***** Records for this exercise

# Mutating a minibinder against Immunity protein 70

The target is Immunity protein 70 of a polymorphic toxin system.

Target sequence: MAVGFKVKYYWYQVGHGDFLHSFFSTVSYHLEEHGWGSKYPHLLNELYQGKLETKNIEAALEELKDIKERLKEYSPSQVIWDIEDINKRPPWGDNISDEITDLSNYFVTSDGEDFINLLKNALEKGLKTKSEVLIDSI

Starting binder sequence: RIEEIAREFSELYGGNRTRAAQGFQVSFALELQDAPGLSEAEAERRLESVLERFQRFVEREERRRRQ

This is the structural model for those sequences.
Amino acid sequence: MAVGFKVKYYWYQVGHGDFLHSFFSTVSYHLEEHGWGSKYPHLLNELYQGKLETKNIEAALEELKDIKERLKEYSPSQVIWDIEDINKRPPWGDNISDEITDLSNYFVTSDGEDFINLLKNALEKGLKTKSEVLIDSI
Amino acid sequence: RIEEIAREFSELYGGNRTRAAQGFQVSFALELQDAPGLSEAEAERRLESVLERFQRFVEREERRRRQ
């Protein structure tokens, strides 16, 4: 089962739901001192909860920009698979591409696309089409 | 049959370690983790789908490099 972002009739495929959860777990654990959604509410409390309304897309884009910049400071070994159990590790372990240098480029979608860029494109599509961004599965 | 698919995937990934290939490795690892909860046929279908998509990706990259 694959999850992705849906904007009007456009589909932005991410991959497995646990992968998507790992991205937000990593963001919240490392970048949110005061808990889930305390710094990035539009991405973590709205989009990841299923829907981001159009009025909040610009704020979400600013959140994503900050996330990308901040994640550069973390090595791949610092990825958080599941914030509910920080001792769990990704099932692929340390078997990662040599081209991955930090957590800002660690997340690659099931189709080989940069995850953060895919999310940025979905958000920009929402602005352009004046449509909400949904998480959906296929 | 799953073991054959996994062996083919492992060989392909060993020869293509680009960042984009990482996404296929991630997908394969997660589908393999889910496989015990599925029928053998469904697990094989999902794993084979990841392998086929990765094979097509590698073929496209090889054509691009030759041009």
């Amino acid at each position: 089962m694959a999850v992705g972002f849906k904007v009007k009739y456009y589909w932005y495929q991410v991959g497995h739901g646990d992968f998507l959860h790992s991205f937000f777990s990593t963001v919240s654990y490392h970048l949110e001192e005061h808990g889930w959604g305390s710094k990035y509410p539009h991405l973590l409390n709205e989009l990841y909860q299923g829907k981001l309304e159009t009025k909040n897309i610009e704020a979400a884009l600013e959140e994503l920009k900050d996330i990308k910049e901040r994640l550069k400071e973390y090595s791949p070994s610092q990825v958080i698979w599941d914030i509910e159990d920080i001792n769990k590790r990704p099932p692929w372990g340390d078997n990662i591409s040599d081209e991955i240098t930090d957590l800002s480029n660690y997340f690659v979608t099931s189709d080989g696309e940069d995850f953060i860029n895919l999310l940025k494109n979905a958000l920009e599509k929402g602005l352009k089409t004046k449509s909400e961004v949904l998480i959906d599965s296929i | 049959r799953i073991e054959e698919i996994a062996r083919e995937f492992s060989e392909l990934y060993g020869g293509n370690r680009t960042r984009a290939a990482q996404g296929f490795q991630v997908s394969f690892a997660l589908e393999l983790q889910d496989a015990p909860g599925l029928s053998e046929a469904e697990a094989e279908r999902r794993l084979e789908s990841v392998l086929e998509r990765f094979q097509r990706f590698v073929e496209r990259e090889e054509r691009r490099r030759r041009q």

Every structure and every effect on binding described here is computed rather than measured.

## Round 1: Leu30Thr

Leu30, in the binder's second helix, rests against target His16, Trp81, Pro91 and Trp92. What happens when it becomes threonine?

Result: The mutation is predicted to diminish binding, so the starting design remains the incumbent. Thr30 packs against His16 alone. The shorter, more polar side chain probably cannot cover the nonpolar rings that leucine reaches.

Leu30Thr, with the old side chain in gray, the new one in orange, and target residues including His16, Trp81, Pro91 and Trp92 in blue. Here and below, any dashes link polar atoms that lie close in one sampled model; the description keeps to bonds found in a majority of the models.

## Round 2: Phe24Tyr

**********
***** Records for this exercise

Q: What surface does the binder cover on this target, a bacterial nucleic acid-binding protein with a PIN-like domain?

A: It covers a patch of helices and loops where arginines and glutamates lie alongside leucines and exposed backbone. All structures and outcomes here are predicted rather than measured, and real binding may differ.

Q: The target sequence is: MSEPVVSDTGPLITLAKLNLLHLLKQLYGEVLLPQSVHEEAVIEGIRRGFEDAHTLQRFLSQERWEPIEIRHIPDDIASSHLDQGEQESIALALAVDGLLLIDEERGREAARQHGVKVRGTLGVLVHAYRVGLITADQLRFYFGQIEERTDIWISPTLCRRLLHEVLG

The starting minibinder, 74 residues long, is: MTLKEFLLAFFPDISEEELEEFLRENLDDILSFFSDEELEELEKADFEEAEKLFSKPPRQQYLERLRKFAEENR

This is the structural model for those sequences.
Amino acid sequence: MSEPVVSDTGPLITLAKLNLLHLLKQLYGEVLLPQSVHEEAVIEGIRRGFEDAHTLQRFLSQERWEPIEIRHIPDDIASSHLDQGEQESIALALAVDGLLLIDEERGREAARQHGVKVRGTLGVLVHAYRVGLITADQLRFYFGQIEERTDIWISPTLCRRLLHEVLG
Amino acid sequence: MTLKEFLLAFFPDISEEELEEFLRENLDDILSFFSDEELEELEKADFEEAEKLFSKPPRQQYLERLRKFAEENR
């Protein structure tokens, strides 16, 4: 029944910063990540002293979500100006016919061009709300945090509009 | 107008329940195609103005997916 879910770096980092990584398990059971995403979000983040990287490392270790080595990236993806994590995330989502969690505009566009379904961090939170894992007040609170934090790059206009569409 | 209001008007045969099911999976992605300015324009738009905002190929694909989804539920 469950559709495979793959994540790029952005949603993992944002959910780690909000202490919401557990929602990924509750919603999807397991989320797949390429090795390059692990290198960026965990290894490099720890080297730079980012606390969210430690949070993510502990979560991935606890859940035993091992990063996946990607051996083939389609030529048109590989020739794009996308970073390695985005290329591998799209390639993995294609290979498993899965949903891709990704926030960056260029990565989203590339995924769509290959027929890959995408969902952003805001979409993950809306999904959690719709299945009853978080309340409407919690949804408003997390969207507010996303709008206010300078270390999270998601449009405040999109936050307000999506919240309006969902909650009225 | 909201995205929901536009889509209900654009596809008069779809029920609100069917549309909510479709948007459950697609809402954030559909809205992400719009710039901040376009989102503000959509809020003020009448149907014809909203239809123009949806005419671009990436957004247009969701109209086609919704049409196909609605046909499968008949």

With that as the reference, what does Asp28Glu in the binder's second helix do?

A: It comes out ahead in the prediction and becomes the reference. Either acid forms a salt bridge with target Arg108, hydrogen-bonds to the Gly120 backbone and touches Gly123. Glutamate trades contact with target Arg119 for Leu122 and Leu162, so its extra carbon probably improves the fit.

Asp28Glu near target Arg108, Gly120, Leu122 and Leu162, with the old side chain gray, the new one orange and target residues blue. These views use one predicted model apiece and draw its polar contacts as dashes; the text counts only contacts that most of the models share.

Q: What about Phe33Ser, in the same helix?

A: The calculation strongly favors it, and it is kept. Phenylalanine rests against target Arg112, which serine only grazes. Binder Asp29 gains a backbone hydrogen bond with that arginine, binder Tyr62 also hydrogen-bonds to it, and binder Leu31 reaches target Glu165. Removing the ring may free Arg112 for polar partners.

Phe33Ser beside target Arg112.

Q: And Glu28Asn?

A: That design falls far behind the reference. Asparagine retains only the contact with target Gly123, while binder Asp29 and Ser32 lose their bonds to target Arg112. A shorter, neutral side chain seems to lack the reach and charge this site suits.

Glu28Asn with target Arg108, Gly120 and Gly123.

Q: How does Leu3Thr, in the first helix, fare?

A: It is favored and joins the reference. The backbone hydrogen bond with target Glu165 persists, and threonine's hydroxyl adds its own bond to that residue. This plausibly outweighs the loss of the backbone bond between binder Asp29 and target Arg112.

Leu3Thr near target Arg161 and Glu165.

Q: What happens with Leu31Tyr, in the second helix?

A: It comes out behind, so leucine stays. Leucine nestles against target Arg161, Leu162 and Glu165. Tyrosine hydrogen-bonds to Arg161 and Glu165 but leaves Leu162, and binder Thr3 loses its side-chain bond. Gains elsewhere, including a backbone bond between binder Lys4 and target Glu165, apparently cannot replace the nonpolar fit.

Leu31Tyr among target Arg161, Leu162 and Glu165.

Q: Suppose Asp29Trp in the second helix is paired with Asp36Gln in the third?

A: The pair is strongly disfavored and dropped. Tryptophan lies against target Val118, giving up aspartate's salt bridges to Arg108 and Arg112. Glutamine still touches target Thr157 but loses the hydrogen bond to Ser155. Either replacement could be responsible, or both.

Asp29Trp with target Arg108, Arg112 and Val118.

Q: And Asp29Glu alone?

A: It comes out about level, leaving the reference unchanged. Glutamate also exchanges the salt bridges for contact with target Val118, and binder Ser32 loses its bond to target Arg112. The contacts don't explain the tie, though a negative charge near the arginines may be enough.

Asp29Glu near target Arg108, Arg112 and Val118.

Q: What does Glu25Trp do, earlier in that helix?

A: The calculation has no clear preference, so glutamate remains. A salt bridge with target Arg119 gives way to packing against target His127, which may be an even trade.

**********
***** Records for this exercise

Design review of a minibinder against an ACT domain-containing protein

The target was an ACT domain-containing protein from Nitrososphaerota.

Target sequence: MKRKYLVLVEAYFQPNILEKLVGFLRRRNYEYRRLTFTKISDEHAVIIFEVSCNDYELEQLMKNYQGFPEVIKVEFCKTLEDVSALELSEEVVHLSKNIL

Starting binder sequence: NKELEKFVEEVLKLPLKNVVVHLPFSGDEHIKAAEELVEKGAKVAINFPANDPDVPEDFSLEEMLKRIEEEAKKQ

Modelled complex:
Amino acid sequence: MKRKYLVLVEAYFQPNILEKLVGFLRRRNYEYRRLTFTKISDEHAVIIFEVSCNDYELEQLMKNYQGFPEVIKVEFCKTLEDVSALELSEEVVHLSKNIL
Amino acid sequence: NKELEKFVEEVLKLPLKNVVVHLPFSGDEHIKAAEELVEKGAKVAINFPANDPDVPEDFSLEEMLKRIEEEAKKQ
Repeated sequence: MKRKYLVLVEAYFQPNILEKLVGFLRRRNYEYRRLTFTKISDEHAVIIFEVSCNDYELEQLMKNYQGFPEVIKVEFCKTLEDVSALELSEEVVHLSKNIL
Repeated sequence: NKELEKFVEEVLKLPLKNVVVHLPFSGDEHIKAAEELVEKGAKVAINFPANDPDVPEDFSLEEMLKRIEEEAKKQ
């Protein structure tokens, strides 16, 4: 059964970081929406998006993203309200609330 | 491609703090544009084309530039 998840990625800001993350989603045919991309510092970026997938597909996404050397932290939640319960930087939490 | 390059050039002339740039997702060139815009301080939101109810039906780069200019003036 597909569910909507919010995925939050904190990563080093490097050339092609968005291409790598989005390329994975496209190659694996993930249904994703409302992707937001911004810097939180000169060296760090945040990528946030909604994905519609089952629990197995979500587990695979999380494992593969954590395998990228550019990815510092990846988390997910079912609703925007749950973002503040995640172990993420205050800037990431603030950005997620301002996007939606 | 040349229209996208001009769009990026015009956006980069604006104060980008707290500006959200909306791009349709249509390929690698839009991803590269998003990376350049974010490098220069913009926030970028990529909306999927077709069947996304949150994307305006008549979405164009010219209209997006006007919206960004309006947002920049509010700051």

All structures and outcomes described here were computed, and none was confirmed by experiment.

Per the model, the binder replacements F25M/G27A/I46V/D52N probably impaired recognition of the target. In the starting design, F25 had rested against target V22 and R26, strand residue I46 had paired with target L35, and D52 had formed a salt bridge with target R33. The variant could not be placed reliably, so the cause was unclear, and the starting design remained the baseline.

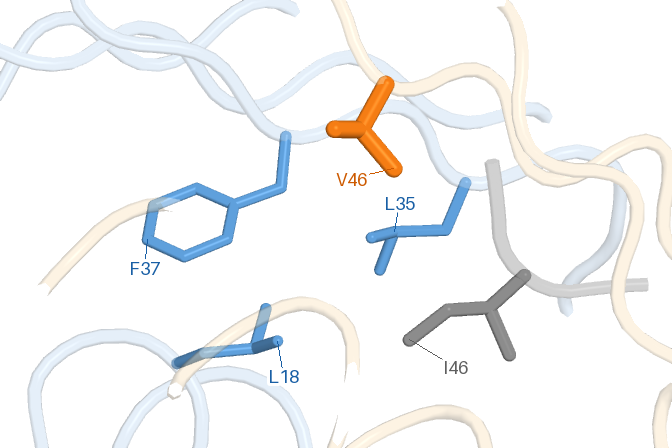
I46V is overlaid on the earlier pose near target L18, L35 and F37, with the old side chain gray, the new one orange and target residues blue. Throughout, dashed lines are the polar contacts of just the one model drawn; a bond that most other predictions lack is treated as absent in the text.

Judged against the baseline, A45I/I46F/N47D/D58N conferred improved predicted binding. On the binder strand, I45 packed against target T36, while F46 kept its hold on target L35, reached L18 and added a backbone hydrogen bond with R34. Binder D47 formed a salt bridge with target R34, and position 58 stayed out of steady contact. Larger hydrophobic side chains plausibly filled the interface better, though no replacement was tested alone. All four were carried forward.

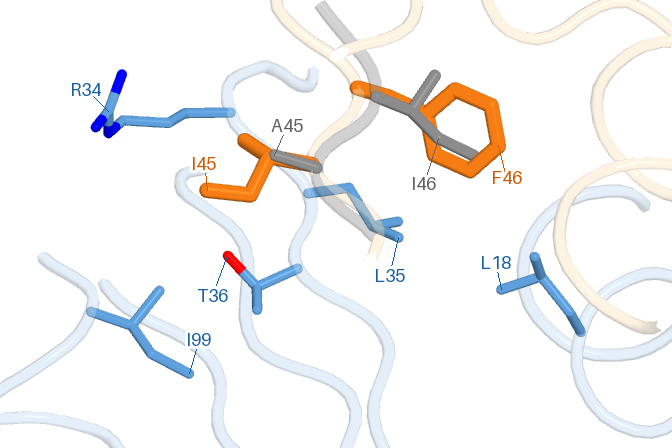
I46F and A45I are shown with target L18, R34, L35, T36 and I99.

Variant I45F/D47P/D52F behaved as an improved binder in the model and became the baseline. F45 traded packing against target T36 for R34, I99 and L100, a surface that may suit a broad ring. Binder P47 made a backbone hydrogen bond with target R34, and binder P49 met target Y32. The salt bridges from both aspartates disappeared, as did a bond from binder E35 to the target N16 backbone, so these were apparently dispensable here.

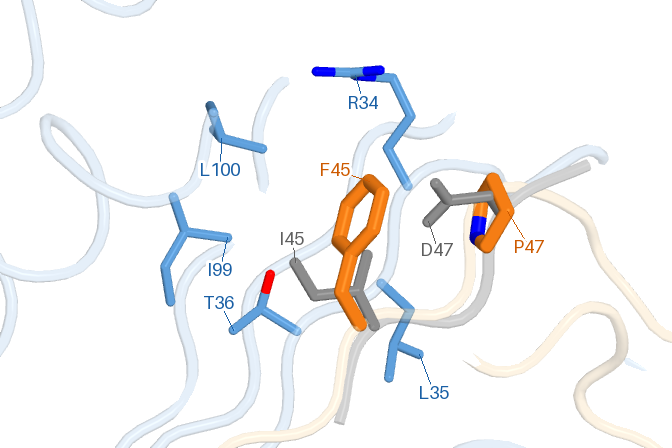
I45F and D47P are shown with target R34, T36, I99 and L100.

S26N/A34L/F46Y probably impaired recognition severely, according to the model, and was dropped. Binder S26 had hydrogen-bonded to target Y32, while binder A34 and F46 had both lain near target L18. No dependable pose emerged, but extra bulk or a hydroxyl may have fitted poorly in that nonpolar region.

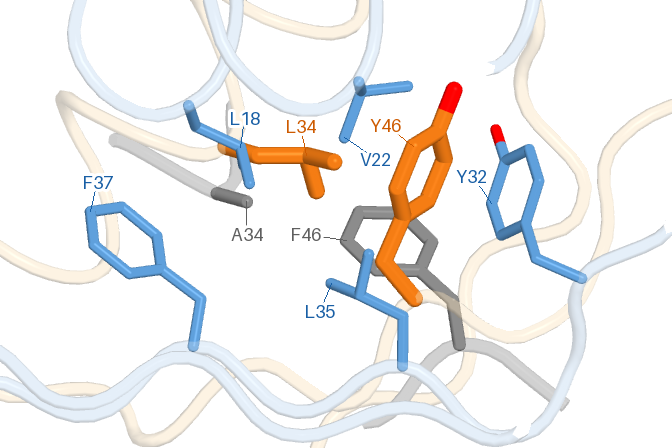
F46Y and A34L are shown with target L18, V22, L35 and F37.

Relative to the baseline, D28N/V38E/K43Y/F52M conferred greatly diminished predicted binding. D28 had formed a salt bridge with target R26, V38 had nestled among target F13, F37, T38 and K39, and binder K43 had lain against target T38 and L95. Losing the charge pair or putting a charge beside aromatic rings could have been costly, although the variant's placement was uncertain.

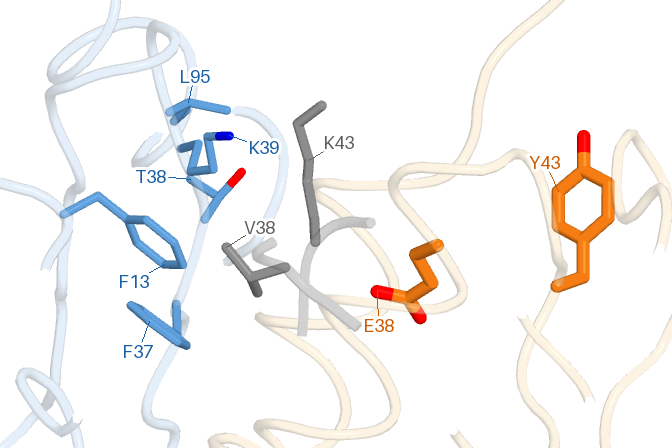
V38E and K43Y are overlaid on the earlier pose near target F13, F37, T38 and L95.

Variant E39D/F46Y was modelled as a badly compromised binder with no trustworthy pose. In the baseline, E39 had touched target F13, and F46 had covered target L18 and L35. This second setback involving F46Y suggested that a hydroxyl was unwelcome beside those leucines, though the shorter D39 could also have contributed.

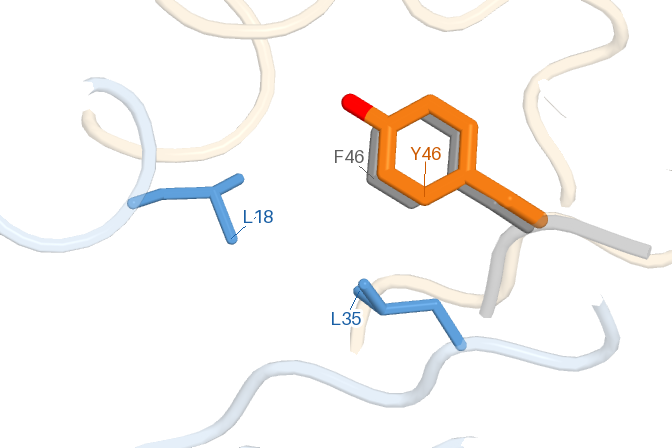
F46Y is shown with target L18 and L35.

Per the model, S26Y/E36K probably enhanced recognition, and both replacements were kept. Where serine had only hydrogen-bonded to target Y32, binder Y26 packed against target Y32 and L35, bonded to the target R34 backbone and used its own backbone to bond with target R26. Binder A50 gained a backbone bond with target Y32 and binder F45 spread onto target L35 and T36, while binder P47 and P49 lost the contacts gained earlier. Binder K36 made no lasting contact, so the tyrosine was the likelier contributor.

**********

From the records above, transcribe without alteration every line from the one with "A: It is favored" to the one with "Q: Suppose Asp29Trp", inclusive.

* Answer box *
A: It is favored and joins the reference. The backbone hydrogen bond with target Glu165 persists, and threonine's hydroxyl adds its own bond to that residue. This plausibly outweighs the loss of the backbone bond between binder Asp29 and target Arg112.

Leu3Thr near target Arg161 and Glu165.

Q: What happens with Leu31Tyr, in the second helix?

A: It comes out behind, so leucine stays. Leucine nestles against target Arg161, Leu162 and Glu165. Tyrosine hydrogen-bonds to Arg161 and Glu165 but leaves Leu162, and binder Thr3 loses its side-chain bond. Gains elsewhere, including a backbone bond between binder Lys4 and target Glu165, apparently cannot replace the nonpolar fit.

Leu31Tyr among target Arg161, Leu162 and Glu165.

Q: Suppose Asp29Trp in the second helix is paired with Asp36Gln in the third?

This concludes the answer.